● **Given entries**
· · · · ·
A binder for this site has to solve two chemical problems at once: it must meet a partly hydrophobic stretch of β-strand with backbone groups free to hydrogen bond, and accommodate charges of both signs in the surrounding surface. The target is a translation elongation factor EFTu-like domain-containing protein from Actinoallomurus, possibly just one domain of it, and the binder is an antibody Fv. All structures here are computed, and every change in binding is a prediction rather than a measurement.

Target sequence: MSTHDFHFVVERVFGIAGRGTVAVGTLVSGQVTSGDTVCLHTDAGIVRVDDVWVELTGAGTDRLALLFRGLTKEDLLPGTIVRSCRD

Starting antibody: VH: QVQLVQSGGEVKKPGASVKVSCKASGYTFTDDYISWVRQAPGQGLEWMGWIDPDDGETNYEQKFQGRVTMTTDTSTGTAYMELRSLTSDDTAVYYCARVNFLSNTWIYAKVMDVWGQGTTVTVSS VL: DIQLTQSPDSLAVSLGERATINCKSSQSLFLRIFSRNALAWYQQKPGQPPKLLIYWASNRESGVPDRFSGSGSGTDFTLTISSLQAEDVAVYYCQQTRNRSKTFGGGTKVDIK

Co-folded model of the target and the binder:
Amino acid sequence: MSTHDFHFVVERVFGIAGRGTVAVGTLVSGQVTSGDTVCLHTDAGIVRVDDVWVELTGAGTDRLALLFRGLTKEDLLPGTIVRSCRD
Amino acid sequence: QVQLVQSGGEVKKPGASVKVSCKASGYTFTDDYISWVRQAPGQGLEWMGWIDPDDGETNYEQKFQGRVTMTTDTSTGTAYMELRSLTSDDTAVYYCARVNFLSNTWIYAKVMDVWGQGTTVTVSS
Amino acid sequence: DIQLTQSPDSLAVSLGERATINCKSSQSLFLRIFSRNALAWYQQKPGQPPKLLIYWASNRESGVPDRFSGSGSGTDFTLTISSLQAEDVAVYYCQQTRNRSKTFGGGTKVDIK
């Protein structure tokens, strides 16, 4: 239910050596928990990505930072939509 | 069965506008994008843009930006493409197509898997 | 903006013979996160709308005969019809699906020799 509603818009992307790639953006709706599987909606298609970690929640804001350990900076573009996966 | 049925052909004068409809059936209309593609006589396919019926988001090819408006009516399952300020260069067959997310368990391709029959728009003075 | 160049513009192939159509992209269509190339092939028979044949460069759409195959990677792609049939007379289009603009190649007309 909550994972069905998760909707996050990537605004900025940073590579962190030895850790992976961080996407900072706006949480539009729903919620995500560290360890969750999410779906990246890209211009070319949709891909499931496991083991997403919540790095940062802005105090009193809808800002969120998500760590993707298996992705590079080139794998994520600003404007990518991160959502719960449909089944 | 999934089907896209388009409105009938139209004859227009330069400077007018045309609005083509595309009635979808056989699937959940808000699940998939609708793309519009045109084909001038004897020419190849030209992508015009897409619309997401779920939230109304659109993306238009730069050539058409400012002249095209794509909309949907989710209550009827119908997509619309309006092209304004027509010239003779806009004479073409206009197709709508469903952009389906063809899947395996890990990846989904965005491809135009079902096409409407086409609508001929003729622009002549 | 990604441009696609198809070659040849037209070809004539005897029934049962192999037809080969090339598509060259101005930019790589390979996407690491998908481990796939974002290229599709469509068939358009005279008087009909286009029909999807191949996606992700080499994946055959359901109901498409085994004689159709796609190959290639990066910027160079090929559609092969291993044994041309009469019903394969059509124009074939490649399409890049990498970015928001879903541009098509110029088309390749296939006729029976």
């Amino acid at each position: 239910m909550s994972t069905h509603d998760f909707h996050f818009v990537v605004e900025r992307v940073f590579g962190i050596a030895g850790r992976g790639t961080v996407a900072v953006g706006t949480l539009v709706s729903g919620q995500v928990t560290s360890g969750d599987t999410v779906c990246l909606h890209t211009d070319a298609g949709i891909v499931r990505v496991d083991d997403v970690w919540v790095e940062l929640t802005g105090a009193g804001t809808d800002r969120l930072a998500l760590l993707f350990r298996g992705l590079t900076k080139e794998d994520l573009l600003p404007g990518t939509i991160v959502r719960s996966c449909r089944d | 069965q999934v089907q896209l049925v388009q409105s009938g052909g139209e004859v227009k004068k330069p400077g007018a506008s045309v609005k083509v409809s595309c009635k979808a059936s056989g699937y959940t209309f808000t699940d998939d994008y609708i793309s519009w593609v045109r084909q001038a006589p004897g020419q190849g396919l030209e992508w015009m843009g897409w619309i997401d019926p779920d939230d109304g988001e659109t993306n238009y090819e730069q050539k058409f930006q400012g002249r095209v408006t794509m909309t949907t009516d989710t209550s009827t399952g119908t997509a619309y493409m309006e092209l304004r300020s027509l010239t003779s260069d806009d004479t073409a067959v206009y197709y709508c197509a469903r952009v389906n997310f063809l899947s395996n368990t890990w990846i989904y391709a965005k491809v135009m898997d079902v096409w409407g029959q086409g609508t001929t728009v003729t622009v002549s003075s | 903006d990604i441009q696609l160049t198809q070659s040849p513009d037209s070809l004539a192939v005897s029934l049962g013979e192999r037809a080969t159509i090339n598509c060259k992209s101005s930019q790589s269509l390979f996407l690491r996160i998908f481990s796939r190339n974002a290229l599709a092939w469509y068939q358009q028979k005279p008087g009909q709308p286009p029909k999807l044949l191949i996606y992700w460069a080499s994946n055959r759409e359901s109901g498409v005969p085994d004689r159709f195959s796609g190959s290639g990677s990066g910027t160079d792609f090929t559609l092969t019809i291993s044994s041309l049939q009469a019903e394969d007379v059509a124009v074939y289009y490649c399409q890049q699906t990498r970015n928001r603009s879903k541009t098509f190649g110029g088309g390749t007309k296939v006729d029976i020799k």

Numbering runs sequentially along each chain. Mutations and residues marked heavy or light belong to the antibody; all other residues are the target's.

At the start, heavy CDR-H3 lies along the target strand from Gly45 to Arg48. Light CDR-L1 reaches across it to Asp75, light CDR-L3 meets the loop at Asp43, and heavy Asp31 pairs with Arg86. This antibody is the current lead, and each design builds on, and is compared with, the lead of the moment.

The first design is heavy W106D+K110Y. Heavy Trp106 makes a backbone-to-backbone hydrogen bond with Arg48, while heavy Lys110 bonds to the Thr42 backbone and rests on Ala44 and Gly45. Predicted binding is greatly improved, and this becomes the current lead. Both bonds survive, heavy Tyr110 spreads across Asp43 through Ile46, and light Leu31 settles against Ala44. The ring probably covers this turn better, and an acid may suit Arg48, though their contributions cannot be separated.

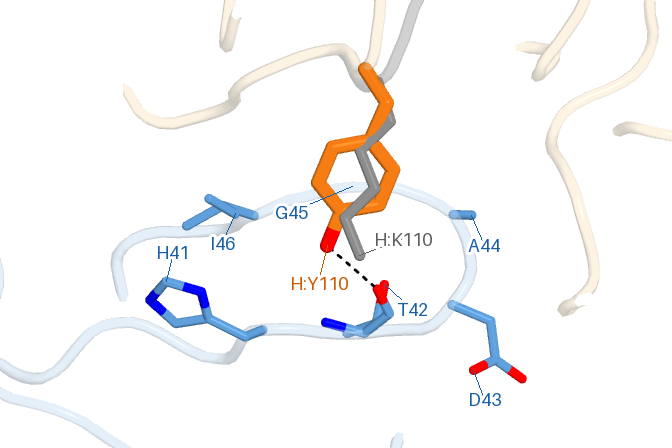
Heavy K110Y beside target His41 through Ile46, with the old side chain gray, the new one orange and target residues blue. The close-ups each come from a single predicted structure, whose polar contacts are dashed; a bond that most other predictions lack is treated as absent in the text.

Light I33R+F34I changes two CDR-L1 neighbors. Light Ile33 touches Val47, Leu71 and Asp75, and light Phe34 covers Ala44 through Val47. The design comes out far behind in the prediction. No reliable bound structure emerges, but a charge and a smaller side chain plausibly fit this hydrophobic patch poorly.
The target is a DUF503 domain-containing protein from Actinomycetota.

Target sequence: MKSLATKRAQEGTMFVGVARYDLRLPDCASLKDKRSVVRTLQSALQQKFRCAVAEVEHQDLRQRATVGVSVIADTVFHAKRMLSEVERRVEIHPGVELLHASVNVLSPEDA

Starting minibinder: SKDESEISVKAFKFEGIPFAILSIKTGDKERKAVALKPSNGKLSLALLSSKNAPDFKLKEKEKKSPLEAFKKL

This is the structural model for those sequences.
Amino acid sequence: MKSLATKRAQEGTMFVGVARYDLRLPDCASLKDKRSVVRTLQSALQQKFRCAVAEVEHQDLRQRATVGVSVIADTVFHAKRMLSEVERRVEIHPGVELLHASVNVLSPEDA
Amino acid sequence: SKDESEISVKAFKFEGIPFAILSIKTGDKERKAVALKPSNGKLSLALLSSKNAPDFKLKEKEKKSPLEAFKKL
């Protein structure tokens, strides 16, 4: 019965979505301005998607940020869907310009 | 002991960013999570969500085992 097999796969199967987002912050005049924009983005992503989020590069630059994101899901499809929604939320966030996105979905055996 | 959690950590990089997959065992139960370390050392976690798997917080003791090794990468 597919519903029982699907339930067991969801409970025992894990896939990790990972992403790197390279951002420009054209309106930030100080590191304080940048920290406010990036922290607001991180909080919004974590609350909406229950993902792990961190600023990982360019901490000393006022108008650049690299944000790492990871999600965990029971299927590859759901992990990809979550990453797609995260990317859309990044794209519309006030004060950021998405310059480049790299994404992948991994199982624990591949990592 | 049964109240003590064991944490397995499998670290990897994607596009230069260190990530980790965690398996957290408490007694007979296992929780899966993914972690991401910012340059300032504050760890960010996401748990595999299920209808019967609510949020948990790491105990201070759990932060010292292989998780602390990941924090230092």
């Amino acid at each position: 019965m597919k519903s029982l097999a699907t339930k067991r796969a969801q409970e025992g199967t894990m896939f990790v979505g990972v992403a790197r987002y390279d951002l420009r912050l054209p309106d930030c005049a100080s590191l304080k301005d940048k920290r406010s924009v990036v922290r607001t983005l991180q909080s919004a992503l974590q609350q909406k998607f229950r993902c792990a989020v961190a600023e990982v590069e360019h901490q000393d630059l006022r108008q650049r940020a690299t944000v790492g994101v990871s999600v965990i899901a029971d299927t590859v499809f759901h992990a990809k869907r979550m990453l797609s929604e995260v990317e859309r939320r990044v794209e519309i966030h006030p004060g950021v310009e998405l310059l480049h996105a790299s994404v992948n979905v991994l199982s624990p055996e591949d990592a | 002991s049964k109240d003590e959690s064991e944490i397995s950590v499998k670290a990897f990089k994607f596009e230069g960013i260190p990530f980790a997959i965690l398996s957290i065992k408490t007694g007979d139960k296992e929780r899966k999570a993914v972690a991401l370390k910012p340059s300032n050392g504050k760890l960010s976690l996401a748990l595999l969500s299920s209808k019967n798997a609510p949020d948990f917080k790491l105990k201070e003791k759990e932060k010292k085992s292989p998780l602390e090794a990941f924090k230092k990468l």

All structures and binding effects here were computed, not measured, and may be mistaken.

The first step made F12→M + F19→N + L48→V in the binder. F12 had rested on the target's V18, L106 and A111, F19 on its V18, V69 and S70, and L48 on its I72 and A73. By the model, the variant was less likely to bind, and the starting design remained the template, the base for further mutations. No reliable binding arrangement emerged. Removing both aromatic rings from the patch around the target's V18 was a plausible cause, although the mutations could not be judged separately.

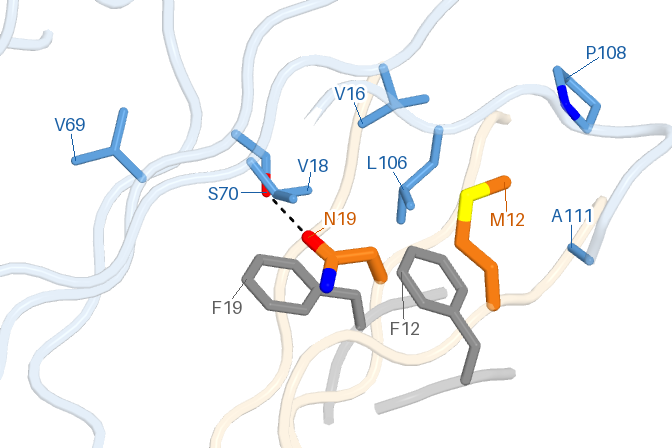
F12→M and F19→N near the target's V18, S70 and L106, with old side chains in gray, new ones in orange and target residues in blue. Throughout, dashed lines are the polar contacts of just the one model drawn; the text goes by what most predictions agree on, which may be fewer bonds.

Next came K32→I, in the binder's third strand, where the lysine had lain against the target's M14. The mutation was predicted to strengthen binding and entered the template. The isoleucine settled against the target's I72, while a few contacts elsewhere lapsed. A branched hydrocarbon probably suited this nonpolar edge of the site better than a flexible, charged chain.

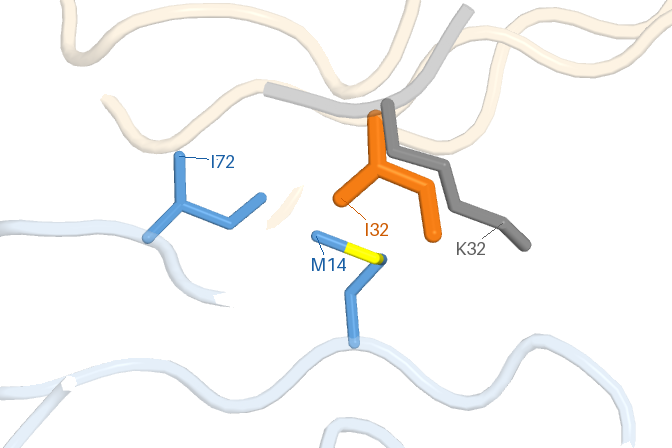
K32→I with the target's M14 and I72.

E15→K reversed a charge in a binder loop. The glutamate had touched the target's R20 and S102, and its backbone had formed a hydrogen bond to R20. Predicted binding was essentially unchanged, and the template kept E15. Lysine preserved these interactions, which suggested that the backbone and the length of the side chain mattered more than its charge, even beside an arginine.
· · · · ·
● **Brief**
If a line of the records holds the word "most", count it; report only the total.

● **Solution to this task**
2